#### Data to examine
● ● ●
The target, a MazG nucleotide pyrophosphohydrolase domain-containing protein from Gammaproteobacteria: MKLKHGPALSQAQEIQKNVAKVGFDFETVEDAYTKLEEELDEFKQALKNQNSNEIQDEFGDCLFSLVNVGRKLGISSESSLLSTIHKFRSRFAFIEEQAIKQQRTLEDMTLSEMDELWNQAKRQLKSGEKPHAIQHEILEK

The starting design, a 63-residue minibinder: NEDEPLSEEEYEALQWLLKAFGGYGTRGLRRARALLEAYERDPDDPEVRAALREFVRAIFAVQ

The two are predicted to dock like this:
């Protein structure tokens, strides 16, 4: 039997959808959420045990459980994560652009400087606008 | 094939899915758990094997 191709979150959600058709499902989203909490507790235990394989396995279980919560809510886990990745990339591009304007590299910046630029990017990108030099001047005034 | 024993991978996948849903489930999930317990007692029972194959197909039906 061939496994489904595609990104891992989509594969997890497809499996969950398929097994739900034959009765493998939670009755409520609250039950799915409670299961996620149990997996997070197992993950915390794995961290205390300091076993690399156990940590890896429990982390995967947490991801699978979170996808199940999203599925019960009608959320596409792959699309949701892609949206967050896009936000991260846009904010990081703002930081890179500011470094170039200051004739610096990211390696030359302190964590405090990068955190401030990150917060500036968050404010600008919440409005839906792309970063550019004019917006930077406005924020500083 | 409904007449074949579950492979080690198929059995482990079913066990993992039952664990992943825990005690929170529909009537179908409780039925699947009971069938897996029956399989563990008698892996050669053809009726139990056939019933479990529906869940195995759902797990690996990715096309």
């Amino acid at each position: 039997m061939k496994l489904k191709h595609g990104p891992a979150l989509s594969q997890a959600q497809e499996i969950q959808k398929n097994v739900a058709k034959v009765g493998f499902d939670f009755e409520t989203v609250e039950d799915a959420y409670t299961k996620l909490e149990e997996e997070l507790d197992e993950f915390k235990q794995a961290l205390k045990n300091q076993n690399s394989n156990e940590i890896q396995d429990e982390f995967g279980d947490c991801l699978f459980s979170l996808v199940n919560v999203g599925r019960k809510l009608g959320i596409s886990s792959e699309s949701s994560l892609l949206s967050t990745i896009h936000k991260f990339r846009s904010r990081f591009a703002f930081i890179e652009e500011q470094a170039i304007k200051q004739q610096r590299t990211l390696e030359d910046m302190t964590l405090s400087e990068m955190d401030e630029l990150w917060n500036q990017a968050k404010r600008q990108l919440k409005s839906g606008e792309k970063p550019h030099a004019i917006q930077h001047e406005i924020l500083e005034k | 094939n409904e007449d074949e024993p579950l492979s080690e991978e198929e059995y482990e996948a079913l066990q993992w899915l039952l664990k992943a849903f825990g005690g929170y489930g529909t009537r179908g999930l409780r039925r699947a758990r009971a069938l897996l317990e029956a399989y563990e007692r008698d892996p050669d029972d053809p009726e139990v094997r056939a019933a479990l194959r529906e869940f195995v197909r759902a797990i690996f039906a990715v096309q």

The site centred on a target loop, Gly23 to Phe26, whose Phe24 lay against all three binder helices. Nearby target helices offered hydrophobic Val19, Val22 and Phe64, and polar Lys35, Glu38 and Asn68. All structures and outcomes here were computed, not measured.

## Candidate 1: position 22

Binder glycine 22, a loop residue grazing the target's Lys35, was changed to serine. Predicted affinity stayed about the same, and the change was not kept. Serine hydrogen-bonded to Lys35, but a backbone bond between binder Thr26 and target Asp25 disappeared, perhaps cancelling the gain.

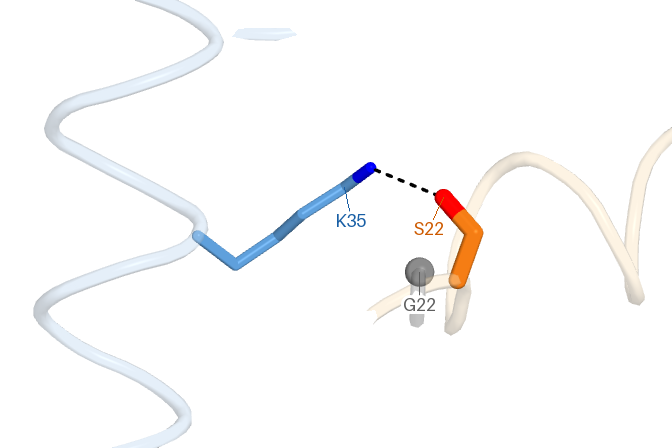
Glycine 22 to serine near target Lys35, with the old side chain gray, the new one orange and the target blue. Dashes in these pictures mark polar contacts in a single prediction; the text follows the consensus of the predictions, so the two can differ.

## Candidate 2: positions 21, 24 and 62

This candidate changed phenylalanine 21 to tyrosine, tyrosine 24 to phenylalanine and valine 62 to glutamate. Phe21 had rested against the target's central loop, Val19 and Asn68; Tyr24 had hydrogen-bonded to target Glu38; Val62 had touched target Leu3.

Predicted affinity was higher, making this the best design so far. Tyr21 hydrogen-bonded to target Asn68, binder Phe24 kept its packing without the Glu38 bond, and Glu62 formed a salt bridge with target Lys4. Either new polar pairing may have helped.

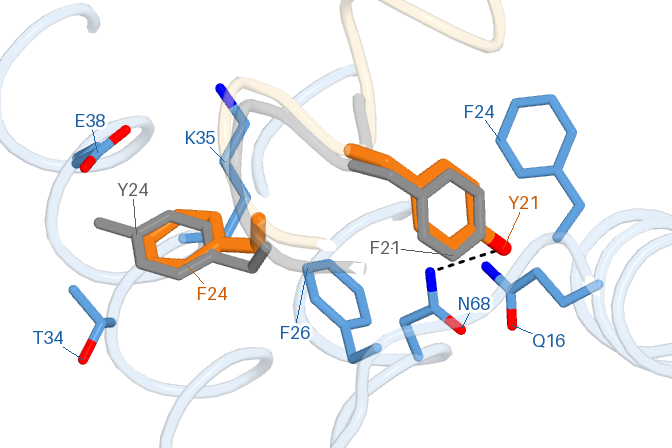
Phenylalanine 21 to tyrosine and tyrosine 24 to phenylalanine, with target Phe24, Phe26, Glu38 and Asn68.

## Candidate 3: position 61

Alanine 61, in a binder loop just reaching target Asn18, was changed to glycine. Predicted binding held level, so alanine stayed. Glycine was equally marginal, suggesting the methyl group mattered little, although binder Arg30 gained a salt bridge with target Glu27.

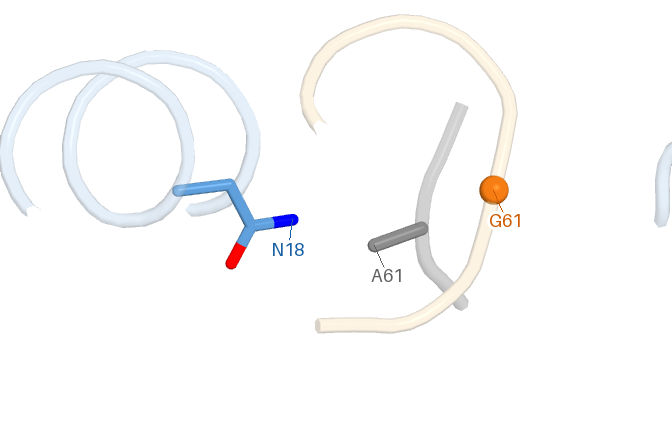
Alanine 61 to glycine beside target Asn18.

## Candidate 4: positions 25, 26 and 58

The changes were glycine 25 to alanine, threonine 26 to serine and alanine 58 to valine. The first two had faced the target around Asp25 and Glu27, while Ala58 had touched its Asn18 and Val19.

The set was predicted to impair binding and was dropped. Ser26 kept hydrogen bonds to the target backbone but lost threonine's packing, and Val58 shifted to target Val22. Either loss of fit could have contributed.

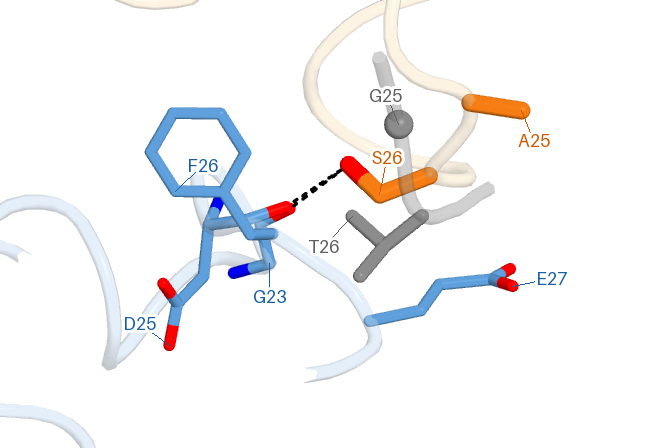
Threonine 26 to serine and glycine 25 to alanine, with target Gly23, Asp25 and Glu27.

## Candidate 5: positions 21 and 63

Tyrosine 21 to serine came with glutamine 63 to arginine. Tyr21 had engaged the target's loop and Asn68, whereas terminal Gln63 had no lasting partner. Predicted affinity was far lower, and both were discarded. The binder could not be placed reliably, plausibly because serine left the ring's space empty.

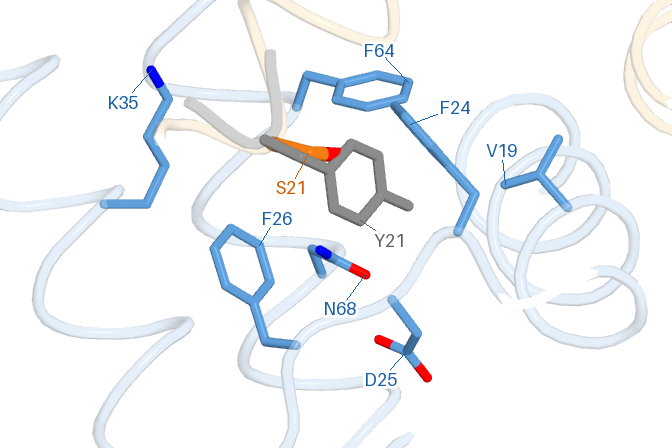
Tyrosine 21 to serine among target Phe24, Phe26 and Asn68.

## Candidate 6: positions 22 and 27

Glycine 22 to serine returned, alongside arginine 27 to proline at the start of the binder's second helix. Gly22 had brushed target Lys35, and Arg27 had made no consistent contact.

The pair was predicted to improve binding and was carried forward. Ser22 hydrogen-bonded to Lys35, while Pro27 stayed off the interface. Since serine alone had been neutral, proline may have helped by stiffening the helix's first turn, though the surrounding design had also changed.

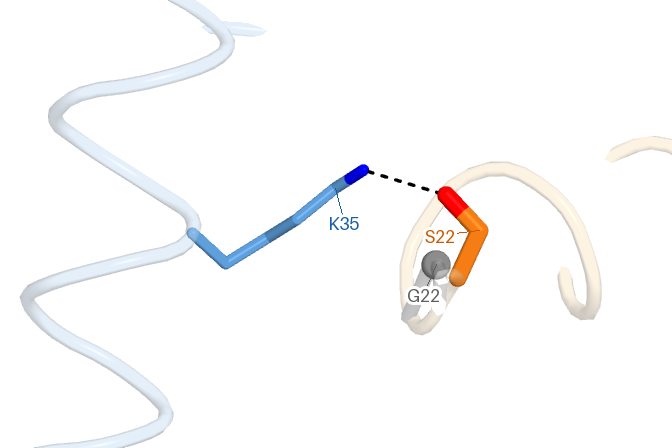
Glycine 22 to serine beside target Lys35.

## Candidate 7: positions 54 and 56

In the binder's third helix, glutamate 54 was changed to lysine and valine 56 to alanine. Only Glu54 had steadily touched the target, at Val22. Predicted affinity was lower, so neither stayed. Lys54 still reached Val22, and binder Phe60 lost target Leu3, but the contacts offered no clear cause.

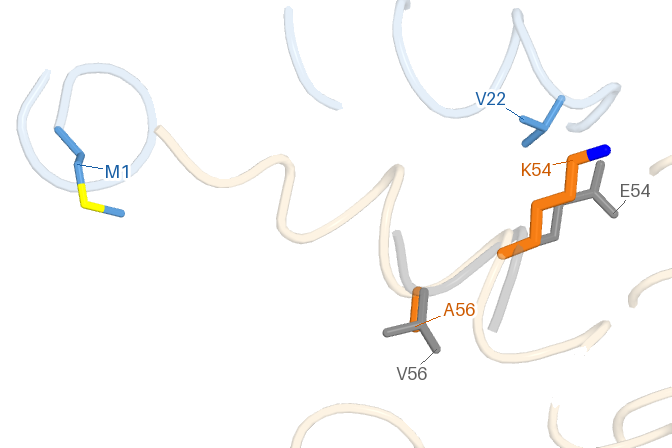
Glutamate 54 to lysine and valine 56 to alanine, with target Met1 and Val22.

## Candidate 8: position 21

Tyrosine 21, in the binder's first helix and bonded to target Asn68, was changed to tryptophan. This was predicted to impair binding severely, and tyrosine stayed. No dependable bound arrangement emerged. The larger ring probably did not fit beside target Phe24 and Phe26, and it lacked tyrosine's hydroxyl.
● ● ●
#### Task directions
Without the images, output all the entries exactly as they stand.

#### Result
The target, a MazG nucleotide pyrophosphohydrolase domain-containing protein from Gammaproteobacteria: MKLKHGPALSQAQEIQKNVAKVGFDFETVEDAYTKLEEELDEFKQALKNQNSNEIQDEFGDCLFSLVNVGRKLGISSESSLLSTIHKFRSRFAFIEEQAIKQQRTLEDMTLSEMDELWNQAKRQLKSGEKPHAIQHEILEK

The starting design, a 63-residue minibinder: NEDEPLSEEEYEALQWLLKAFGGYGTRGLRRARALLEAYERDPDDPEVRAALREFVRAIFAVQ

The two are predicted to dock like this:
């Protein structure tokens, strides 16, 4: 039997959808959420045990459980994560652009400087606008 | 094939899915758990094997 191709979150959600058709499902989203909490507790235990394989396995279980919560809510886990990745990339591009304007590299910046630029990017990108030099001047005034 | 024993991978996948849903489930999930317990007692029972194959197909039906 061939496994489904595609990104891992989509594969997890497809499996969950398929097994739900034959009765493998939670009755409520609250039950799915409670299961996620149990997996997070197992993950915390794995961290205390300091076993690399156990940590890896429990982390995967947490991801699978979170996808199940999203599925019960009608959320596409792959699309949701892609949206967050896009936000991260846009904010990081703002930081890179500011470094170039200051004739610096990211390696030359302190964590405090990068955190401030990150917060500036968050404010600008919440409005839906792309970063550019004019917006930077406005924020500083 | 409904007449074949579950492979080690198929059995482990079913066990993992039952664990992943825990005690929170529909009537179908409780039925699947009971069938897996029956399989563990008698892996050669053809009726139990056939019933479990529906869940195995759902797990690996990715096309």
């Amino acid at each position: 039997m061939k496994l489904k191709h595609g990104p891992a979150l989509s594969q997890a959600q497809e499996i969950q959808k398929n097994v739900a058709k034959v009765g493998f499902d939670f009755e409520t989203v609250e039950d799915a959420y409670t299961k996620l909490e149990e997996e997070l507790d197992e993950f915390k235990q794995a961290l205390k045990n300091q076993n690399s394989n156990e940590i890896q396995d429990e982390f995967g279980d947490c991801l699978f459980s979170l996808v199940n919560v999203g599925r019960k809510l009608g959320i596409s886990s792959e699309s949701s994560l892609l949206s967050t990745i896009h936000k991260f990339r846009s904010r990081f591009a703002f930081i890179e652009e500011q470094a170039i304007k200051q004739q610096r590299t990211l390696e030359d910046m302190t964590l405090s400087e990068m955190d401030e630029l990150w917060n500036q990017a968050k404010r600008q990108l919440k409005s839906g606008e792309k970063p550019h030099a004019i917006q930077h001047e406005i924020l500083e005034k | 094939n409904e007449d074949e024993p579950l492979s080690e991978e198929e059995y482990e996948a079913l066990q993992w899915l039952l664990k992943a849903f825990g005690g929170y489930g529909t009537r179908g999930l409780r039925r699947a758990r009971a069938l897996l317990e029956a399989y563990e007692r008698d892996p050669d029972d053809p009726e139990v094997r056939a019933a479990l194959r529906e869940f195995v197909r759902a797990i690996f039906a990715v096309q």

The site centred on a target loop, Gly23 to Phe26, whose Phe24 lay against all three binder helices. Nearby target helices offered hydrophobic Val19, Val22 and Phe64, and polar Lys35, Glu38 and Asn68. All structures and outcomes here were computed, not measured.

## Candidate 1: position 22

Binder glycine 22, a loop residue grazing the target's Lys35, was changed to serine. Predicted affinity stayed about the same, and the change was not kept. Serine hydrogen-bonded to Lys35, but a backbone bond between binder Thr26 and target Asp25 disappeared, perhaps cancelling the gain.

Glycine 22 to serine near target Lys35, with the old side chain gray, the new one orange and the target blue. Dashes in these pictures mark polar contacts in a single prediction; the text follows the consensus of the predictions, so the two can differ.

## Candidate 2: positions 21, 24 and 62

This candidate changed phenylalanine 21 to tyrosine, tyrosine 24 to phenylalanine and valine 62 to glutamate. Phe21 had rested against the target's central loop, Val19 and Asn68; Tyr24 had hydrogen-bonded to target Glu38; Val62 had touched target Leu3.

Predicted affinity was higher, making this the best design so far. Tyr21 hydrogen-bonded to target Asn68, binder Phe24 kept its packing without the Glu38 bond, and Glu62 formed a salt bridge with target Lys4. Either new polar pairing may have helped.

Phenylalanine 21 to tyrosine and tyrosine 24 to phenylalanine, with target Phe24, Phe26, Glu38 and Asn68.

## Candidate 3: position 61

Alanine 61, in a binder loop just reaching target Asn18, was changed to glycine. Predicted binding held level, so alanine stayed. Glycine was equally marginal, suggesting the methyl group mattered little, although binder Arg30 gained a salt bridge with target Glu27.

Alanine 61 to glycine beside target Asn18.

## Candidate 4: positions 25, 26 and 58

The changes were glycine 25 to alanine, threonine 26 to serine and alanine 58 to valine. The first two had faced the target around Asp25 and Glu27, while Ala58 had touched its Asn18 and Val19.

The set was predicted to impair binding and was dropped. Ser26 kept hydrogen bonds to the target backbone but lost threonine's packing, and Val58 shifted to target Val22. Either loss of fit could have contributed.

Threonine 26 to serine and glycine 25 to alanine, with target Gly23, Asp25 and Glu27.

## Candidate 5: positions 21 and 63

Tyrosine 21 to serine came with glutamine 63 to arginine. Tyr21 had engaged the target's loop and Asn68, whereas terminal Gln63 had no lasting partner. Predicted affinity was far lower, and both were discarded. The binder could not be placed reliably, plausibly because serine left the ring's space empty.

Tyrosine 21 to serine among target Phe24, Phe26 and Asn68.

## Candidate 6: positions 22 and 27

Glycine 22 to serine returned, alongside arginine 27 to proline at the start of the binder's second helix. Gly22 had brushed target Lys35, and Arg27 had made no consistent contact.

The pair was predicted to improve binding and was carried forward. Ser22 hydrogen-bonded to Lys35, while Pro27 stayed off the interface. Since serine alone had been neutral, proline may have helped by stiffening the helix's first turn, though the surrounding design had also changed.

Glycine 22 to serine beside target Lys35.

## Candidate 7: positions 54 and 56

In the binder's third helix, glutamate 54 was changed to lysine and valine 56 to alanine. Only Glu54 had steadily touched the target, at Val22. Predicted affinity was lower, so neither stayed. Lys54 still reached Val22, and binder Phe60 lost target Leu3, but the contacts offered no clear cause.

Glutamate 54 to lysine and valine 56 to alanine, with target Met1 and Val22.

## Candidate 8: position 21

Tyrosine 21, in the binder's first helix and bonded to target Asn68, was changed to tryptophan. This was predicted to impair binding severely, and tyrosine stayed. No dependable bound arrangement emerged. The larger ring probably did not fit beside target Phe24 and Phe26, and it lacked tyrosine's hydroxyl.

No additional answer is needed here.